(Materials provided)
========================================================================

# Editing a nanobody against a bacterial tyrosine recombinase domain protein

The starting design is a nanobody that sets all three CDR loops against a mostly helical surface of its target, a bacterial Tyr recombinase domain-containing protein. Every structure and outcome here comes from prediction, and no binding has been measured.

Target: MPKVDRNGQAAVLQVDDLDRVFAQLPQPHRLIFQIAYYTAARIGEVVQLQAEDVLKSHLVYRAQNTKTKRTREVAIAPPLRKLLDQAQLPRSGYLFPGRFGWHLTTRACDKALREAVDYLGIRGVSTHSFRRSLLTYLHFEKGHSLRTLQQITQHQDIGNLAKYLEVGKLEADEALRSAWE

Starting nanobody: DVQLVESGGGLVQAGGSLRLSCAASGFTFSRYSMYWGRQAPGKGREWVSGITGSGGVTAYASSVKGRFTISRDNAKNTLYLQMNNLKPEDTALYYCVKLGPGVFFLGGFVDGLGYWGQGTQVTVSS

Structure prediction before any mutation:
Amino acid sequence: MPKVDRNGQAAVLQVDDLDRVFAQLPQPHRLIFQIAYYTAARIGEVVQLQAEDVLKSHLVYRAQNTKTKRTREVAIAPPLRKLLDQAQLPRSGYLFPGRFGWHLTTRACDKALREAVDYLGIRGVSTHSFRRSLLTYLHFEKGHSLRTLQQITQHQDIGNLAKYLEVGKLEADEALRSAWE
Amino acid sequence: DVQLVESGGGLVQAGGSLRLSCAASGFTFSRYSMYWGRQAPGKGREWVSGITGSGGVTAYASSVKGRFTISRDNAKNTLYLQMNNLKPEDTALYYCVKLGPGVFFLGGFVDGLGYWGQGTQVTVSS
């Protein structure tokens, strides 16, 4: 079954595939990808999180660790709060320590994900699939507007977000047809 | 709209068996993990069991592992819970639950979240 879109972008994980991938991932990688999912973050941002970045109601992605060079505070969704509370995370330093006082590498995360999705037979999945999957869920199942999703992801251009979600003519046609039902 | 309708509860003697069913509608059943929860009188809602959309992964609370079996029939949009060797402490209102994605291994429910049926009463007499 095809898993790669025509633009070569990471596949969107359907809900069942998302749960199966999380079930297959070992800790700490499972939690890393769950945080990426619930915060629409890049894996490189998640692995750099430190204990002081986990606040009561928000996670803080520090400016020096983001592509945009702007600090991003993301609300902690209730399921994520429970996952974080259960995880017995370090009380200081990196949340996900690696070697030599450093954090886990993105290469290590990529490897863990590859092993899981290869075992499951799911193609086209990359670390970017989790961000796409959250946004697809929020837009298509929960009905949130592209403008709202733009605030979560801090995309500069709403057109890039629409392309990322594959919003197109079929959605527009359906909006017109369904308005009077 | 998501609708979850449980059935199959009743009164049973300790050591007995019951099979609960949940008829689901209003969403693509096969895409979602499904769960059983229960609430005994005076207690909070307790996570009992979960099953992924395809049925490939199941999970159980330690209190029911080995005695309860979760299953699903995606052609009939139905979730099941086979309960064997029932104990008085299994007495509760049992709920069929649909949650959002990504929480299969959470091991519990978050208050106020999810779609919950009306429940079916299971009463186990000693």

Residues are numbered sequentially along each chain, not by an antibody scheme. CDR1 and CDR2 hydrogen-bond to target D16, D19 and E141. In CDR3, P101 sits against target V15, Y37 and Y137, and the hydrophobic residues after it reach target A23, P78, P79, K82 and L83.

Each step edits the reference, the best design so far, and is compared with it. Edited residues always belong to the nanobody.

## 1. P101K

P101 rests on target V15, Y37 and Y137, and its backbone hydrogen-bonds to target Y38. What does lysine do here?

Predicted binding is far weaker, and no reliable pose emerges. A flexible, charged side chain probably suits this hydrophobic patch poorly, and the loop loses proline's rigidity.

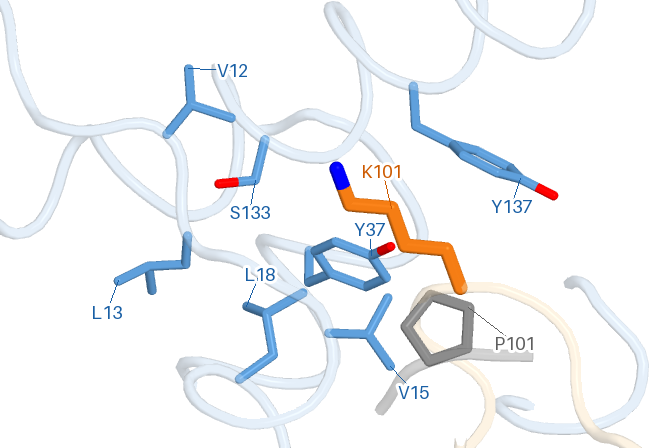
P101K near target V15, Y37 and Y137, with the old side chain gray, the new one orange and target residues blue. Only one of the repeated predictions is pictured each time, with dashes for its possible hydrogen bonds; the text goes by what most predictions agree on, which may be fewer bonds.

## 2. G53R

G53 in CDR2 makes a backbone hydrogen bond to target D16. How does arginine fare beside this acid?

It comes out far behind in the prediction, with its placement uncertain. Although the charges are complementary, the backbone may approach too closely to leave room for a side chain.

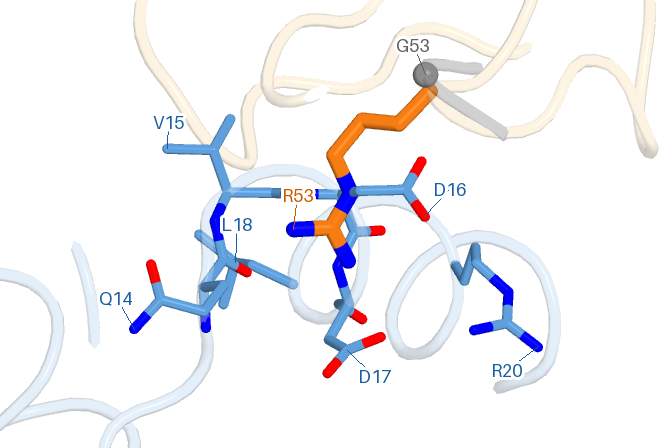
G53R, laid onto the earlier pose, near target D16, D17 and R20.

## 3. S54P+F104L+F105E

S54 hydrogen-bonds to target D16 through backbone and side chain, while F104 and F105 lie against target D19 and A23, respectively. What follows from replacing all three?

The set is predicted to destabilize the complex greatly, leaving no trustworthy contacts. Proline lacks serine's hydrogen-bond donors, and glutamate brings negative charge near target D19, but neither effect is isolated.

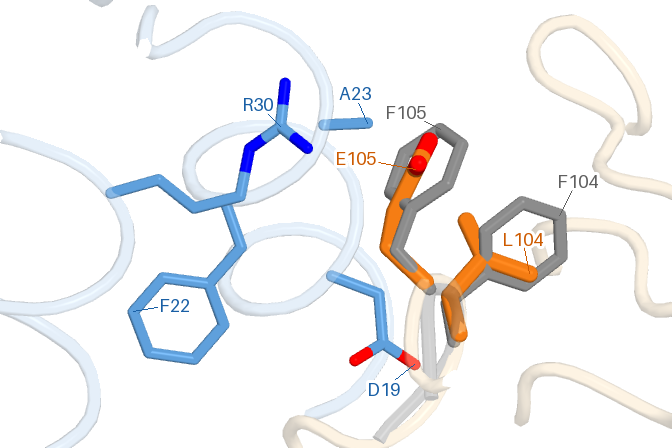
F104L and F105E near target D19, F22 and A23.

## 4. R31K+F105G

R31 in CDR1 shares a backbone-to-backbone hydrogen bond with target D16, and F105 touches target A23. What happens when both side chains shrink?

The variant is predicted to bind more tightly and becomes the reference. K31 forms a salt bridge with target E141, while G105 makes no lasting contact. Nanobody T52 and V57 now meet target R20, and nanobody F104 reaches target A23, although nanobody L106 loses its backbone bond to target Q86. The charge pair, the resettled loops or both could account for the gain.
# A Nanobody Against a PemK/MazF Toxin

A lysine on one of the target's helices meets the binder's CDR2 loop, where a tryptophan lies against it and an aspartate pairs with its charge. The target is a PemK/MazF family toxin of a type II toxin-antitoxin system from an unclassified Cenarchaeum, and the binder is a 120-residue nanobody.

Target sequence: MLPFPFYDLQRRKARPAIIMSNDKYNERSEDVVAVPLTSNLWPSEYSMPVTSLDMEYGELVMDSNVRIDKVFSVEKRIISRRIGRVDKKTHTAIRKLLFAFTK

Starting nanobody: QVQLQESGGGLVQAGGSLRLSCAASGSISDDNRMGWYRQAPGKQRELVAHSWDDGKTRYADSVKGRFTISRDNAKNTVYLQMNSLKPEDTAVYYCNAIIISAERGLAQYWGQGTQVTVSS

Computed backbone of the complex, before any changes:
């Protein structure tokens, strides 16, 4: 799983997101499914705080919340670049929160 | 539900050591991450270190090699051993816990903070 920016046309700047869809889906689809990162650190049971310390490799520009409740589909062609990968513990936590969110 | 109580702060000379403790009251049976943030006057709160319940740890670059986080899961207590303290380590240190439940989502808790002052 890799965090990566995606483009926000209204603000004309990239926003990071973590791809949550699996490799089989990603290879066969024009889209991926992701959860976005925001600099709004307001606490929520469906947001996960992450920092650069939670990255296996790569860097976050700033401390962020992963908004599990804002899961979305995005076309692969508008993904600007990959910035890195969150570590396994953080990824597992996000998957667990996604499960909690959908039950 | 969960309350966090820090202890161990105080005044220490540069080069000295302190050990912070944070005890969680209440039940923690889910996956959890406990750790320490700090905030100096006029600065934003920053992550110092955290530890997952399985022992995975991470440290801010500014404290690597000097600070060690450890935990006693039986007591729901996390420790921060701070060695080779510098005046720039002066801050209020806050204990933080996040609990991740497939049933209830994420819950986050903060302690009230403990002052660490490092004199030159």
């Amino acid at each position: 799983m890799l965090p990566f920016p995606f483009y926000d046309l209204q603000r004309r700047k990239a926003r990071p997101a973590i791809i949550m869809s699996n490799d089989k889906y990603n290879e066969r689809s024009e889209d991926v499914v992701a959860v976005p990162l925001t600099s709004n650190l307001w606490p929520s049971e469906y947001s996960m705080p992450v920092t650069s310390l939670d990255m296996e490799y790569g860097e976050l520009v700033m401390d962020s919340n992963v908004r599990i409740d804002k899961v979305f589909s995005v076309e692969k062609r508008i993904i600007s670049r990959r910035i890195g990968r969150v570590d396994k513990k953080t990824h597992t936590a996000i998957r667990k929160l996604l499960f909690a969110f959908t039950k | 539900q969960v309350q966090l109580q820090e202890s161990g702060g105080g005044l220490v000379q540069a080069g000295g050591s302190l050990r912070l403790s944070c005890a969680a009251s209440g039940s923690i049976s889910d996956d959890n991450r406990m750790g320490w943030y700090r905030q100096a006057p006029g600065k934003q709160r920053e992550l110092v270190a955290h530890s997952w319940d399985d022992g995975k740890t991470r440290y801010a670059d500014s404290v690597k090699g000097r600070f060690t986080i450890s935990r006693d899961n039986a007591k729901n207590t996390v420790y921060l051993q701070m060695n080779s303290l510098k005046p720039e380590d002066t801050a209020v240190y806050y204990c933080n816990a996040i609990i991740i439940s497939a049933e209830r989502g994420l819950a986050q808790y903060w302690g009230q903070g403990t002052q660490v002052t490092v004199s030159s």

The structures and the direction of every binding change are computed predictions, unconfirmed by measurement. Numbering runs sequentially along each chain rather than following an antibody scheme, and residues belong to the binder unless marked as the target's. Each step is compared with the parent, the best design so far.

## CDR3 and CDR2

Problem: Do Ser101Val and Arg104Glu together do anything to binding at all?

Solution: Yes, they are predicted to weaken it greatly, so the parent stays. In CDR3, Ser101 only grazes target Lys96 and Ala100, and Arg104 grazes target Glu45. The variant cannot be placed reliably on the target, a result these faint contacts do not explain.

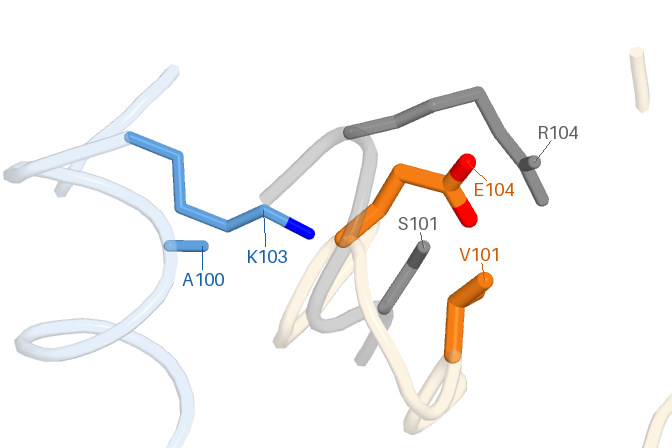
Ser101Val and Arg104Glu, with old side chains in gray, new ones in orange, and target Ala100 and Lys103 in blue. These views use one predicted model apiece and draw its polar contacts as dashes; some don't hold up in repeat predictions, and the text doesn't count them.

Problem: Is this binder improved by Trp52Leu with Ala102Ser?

========================================================================

(What you will do) Your task is to restate, word for word, only those lines above that fall between the line holding "F104L and F105E near target D19, F22 and A23." and the line holding "The variant is", inclusive.

(Task output)
F104L and F105E near target D19, F22 and A23.

## 4. R31K+F105G

R31 in CDR1 shares a backbone-to-backbone hydrogen bond with target D16, and F105 touches target A23. What happens when both side chains shrink?

The variant is predicted to bind more tightly and becomes the reference. K31 forms a salt bridge with target E141, while G105 makes no lasting contact. Nanobody T52 and V57 now meet target R20, and nanobody F104 reaches target A23, although nanobody L106 loses its backbone bond to target Q86. The charge pair, the resettled loops or both could account for the gain.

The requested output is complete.